榆童皱了皱眉,虽然阿榆的性格是有点不太好,但也不至于到这种地步啊。榆童知道,依榆笙的性子问是问不出来多少的,她能做的就只有尽可能的去安慰他。屋子里很安静,只有阿榆小声呜咽的声音。
哭够了,榆笙胡乱抹了抹眼泪,又恢复了他那傲娇的样子,要不是因为他红彤彤的鼻尖与脸上的泪痕还以为他什么事也没有。
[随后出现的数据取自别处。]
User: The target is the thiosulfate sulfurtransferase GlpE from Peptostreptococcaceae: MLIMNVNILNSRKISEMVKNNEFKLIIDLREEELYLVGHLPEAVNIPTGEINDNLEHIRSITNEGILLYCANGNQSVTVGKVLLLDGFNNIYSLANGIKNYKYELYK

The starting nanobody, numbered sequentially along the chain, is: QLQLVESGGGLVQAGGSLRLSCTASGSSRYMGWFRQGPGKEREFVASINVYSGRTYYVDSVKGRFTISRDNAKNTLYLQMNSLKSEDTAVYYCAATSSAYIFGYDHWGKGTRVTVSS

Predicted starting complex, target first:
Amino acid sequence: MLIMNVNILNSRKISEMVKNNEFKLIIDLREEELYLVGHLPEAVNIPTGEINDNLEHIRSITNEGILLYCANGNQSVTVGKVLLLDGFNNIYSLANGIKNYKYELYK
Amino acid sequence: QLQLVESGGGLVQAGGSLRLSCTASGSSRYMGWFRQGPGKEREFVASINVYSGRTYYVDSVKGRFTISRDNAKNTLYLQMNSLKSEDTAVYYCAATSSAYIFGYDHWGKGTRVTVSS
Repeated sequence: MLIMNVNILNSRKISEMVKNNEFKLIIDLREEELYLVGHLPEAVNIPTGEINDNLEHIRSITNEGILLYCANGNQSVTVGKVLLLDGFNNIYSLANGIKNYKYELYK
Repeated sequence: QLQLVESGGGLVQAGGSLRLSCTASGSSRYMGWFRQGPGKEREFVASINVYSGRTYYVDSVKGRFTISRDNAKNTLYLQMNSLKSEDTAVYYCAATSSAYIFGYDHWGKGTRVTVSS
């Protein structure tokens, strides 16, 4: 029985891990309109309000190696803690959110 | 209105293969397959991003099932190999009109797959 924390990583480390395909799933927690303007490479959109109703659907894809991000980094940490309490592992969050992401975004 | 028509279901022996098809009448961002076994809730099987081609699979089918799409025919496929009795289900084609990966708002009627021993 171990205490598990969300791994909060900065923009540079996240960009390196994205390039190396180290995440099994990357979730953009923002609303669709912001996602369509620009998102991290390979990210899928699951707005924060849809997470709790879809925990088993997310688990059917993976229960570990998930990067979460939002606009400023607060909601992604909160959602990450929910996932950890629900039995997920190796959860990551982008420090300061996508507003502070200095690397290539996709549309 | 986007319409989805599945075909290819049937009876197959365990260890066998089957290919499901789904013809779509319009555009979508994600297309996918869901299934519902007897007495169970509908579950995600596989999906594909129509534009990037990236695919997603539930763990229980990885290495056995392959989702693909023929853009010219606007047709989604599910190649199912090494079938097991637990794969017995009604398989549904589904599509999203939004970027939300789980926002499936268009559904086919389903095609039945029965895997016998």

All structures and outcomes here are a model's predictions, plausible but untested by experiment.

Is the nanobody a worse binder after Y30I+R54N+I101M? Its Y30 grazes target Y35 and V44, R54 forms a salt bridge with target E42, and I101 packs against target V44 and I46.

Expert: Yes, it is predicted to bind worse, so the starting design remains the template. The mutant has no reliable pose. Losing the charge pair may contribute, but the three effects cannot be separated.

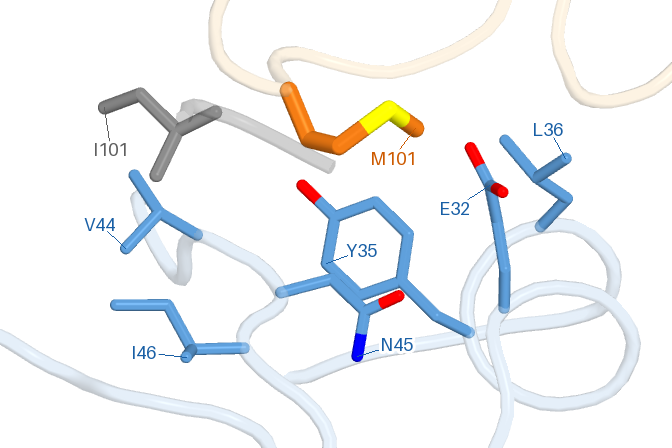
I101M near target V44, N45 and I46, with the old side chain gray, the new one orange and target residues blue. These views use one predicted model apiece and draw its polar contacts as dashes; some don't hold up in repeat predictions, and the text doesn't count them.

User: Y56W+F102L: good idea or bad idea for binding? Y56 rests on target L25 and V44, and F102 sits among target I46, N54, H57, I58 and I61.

消息提示音响起,榆童翻出手机,看了几眼,抱歉揉了揉榆笙蓬松的头发“阿榆,阿姐还有工作没完成,好好休息。”“阿娘也是。”榆童近些年一直在外打拼,她想靠自己的实力,这几天更是忙的几乎连家都回不去,不过她只要一有时间就立马来陪自己的家人。但这是她自己选的路,她要为自己负责。
榆笙乖巧的点了点头,榆童又忍不住捏了捏他的奶膘“真乖。”说完便又拎起包急匆匆的走出家门。
榆童走后,榆笙撒娇似的摇了摇温怜的手“阿娘。”“我想喝阿娘煲的汤了~”温怜笑了笑,伸手轻轻刮了一下榆笙小巧的鼻子“好,都依你,小馋猫。”榆笙眯起眼,调皮的笑了几声。榆笙打了个哈欠,钻进被窝,温怜又为他掖了掖被角,榆笙总是不喜欢好好盖被子。
或许是太累了,榆笙没一会儿就睡着了,他终究还是个孩子,不开心哭一会儿就好了。
榆笙是被汤味馋醒的“诶?阿榆你醒啦,我刚把汤端来。”榆笙看了看桌上的两碗汤十分疑惑“阿娘,怎么又做了两碗汤。”“哎呀,瞧我这记性,这不小时候给你还有阿童做多了。就成习惯了,怎么改也改不掉,也是麻烦。”温怜语气中竟透着几分心酸。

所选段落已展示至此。